» **Task**
Reproduce every record below exactly, without the pictures.

Dataset items:
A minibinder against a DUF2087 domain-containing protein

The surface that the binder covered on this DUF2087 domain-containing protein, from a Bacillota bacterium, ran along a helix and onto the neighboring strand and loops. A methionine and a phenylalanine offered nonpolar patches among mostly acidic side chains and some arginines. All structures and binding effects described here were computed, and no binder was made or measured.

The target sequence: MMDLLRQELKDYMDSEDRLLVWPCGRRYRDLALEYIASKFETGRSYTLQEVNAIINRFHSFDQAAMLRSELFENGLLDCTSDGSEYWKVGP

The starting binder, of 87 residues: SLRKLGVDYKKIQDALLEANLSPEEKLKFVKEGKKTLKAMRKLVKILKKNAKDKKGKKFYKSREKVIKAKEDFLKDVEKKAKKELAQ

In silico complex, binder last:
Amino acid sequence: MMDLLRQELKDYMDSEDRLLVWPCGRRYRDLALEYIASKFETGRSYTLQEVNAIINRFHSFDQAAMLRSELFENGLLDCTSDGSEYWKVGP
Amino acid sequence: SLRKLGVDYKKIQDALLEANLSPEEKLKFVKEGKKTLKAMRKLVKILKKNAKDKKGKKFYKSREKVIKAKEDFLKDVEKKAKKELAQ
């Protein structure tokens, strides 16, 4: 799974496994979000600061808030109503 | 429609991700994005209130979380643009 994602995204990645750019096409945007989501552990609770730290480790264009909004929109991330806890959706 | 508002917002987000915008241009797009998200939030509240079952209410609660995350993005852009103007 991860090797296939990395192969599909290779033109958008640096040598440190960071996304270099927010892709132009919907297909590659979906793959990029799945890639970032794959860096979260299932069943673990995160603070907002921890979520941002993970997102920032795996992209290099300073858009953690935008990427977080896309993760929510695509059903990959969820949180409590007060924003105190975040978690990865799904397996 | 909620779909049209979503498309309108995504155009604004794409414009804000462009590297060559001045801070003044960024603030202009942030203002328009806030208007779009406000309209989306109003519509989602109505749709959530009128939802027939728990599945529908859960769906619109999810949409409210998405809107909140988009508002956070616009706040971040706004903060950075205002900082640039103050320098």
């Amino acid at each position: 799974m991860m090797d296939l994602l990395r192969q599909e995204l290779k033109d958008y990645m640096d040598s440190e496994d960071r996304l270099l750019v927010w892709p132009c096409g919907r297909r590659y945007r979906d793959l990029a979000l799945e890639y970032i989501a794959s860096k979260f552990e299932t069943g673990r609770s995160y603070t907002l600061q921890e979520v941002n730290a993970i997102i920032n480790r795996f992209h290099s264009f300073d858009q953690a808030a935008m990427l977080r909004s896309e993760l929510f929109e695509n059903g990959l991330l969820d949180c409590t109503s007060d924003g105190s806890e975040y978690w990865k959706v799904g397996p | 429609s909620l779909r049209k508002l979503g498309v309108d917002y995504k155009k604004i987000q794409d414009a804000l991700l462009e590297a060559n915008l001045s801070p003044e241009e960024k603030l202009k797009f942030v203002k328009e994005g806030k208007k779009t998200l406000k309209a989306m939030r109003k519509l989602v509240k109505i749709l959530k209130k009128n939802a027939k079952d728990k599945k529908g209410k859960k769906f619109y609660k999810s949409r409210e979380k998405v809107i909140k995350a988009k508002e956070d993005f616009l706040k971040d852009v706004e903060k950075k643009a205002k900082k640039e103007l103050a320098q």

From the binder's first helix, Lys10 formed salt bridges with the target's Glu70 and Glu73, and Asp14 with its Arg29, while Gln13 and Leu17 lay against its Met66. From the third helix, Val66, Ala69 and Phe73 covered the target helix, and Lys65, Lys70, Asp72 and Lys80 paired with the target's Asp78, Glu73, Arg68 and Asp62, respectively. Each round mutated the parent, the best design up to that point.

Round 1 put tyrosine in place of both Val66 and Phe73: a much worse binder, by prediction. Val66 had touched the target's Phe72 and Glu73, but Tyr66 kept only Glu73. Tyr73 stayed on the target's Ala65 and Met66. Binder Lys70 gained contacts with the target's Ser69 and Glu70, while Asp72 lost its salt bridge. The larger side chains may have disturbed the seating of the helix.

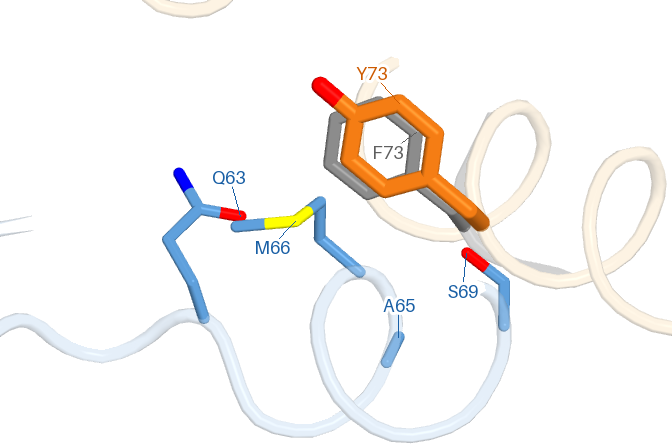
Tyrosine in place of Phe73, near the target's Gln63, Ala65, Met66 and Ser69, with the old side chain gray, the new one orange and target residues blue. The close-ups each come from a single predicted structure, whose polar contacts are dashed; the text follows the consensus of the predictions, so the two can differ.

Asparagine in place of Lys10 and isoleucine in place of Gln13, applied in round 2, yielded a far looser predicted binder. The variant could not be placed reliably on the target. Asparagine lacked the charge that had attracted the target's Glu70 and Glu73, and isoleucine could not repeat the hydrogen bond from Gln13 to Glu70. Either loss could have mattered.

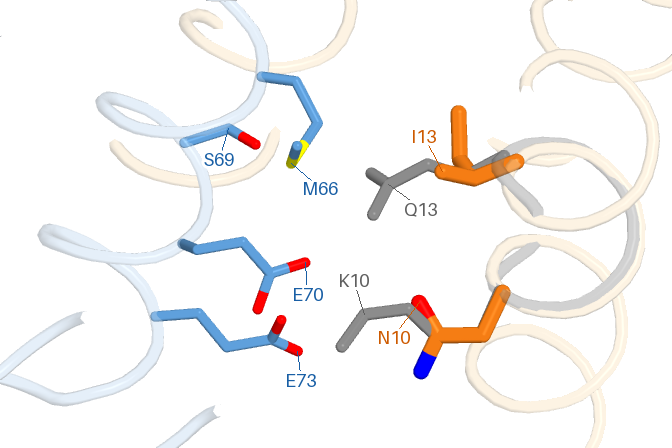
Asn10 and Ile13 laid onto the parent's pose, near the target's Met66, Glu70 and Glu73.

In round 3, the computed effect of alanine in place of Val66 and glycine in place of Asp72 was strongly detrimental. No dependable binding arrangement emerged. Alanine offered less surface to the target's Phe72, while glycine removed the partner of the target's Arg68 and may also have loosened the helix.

» **Answer area**
A minibinder against a DUF2087 domain-containing protein

The surface that the binder covered on this DUF2087 domain-containing protein, from a Bacillota bacterium, ran along a helix and onto the neighboring strand and loops. A methionine and a phenylalanine offered nonpolar patches among mostly acidic side chains and some arginines. All structures and binding effects described here were computed, and no binder was made or measured.

The target sequence: MMDLLRQELKDYMDSEDRLLVWPCGRRYRDLALEYIASKFETGRSYTLQEVNAIINRFHSFDQAAMLRSELFENGLLDCTSDGSEYWKVGP

The starting binder, of 87 residues: SLRKLGVDYKKIQDALLEANLSPEEKLKFVKEGKKTLKAMRKLVKILKKNAKDKKGKKFYKSREKVIKAKEDFLKDVEKKAKKELAQ

In silico complex, binder last:
Amino acid sequence: MMDLLRQELKDYMDSEDRLLVWPCGRRYRDLALEYIASKFETGRSYTLQEVNAIINRFHSFDQAAMLRSELFENGLLDCTSDGSEYWKVGP
Amino acid sequence: SLRKLGVDYKKIQDALLEANLSPEEKLKFVKEGKKTLKAMRKLVKILKKNAKDKKGKKFYKSREKVIKAKEDFLKDVEKKAKKELAQ
């Protein structure tokens, strides 16, 4: 799974496994979000600061808030109503 | 429609991700994005209130979380643009 994602995204990645750019096409945007989501552990609770730290480790264009909004929109991330806890959706 | 508002917002987000915008241009797009998200939030509240079952209410609660995350993005852009103007 991860090797296939990395192969599909290779033109958008640096040598440190960071996304270099927010892709132009919907297909590659979906793959990029799945890639970032794959860096979260299932069943673990995160603070907002921890979520941002993970997102920032795996992209290099300073858009953690935008990427977080896309993760929510695509059903990959969820949180409590007060924003105190975040978690990865799904397996 | 909620779909049209979503498309309108995504155009604004794409414009804000462009590297060559001045801070003044960024603030202009942030203002328009806030208007779009406000309209989306109003519509989602109505749709959530009128939802027939728990599945529908859960769906619109999810949409409210998405809107909140988009508002956070616009706040971040706004903060950075205002900082640039103050320098």
């Amino acid at each position: 799974m991860m090797d296939l994602l990395r192969q599909e995204l290779k033109d958008y990645m640096d040598s440190e496994d960071r996304l270099l750019v927010w892709p132009c096409g919907r297909r590659y945007r979906d793959l990029a979000l799945e890639y970032i989501a794959s860096k979260f552990e299932t069943g673990r609770s995160y603070t907002l600061q921890e979520v941002n730290a993970i997102i920032n480790r795996f992209h290099s264009f300073d858009q953690a808030a935008m990427l977080r909004s896309e993760l929510f929109e695509n059903g990959l991330l969820d949180c409590t109503s007060d924003g105190s806890e975040y978690w990865k959706v799904g397996p | 429609s909620l779909r049209k508002l979503g498309v309108d917002y995504k155009k604004i987000q794409d414009a804000l991700l462009e590297a060559n915008l001045s801070p003044e241009e960024k603030l202009k797009f942030v203002k328009e994005g806030k208007k779009t998200l406000k309209a989306m939030r109003k519509l989602v509240k109505i749709l959530k209130k009128n939802a027939k079952d728990k599945k529908g209410k859960k769906f619109y609660k999810s949409r409210e979380k998405v809107i909140k995350a988009k508002e956070d993005f616009l706040k971040d852009v706004e903060k950075k643009a205002k900082k640039e103007l103050a320098q």

From the binder's first helix, Lys10 formed salt bridges with the target's Glu70 and Glu73, and Asp14 with its Arg29, while Gln13 and Leu17 lay against its Met66. From the third helix, Val66, Ala69 and Phe73 covered the target helix, and Lys65, Lys70, Asp72 and Lys80 paired with the target's Asp78, Glu73, Arg68 and Asp62, respectively. Each round mutated the parent, the best design up to that point.

Round 1 put tyrosine in place of both Val66 and Phe73: a much worse binder, by prediction. Val66 had touched the target's Phe72 and Glu73, but Tyr66 kept only Glu73. Tyr73 stayed on the target's Ala65 and Met66. Binder Lys70 gained contacts with the target's Ser69 and Glu70, while Asp72 lost its salt bridge. The larger side chains may have disturbed the seating of the helix.

Tyrosine in place of Phe73, near the target's Gln63, Ala65, Met66 and Ser69, with the old side chain gray, the new one orange and target residues blue. The close-ups each come from a single predicted structure, whose polar contacts are dashed; the text follows the consensus of the predictions, so the two can differ.

Asparagine in place of Lys10 and isoleucine in place of Gln13, applied in round 2, yielded a far looser predicted binder. The variant could not be placed reliably on the target. Asparagine lacked the charge that had attracted the target's Glu70 and Glu73, and isoleucine could not repeat the hydrogen bond from Gln13 to Glu70. Either loss could have mattered.

Asn10 and Ile13 laid onto the parent's pose, near the target's Met66, Glu70 and Glu73.

In round 3, the computed effect of alanine in place of Val66 and glycine in place of Asp72 was strongly detrimental. No dependable binding arrangement emerged. Alanine offered less surface to the target's Phe72, while glycine removed the partner of the target's Arg68 and may also have loosened the helix.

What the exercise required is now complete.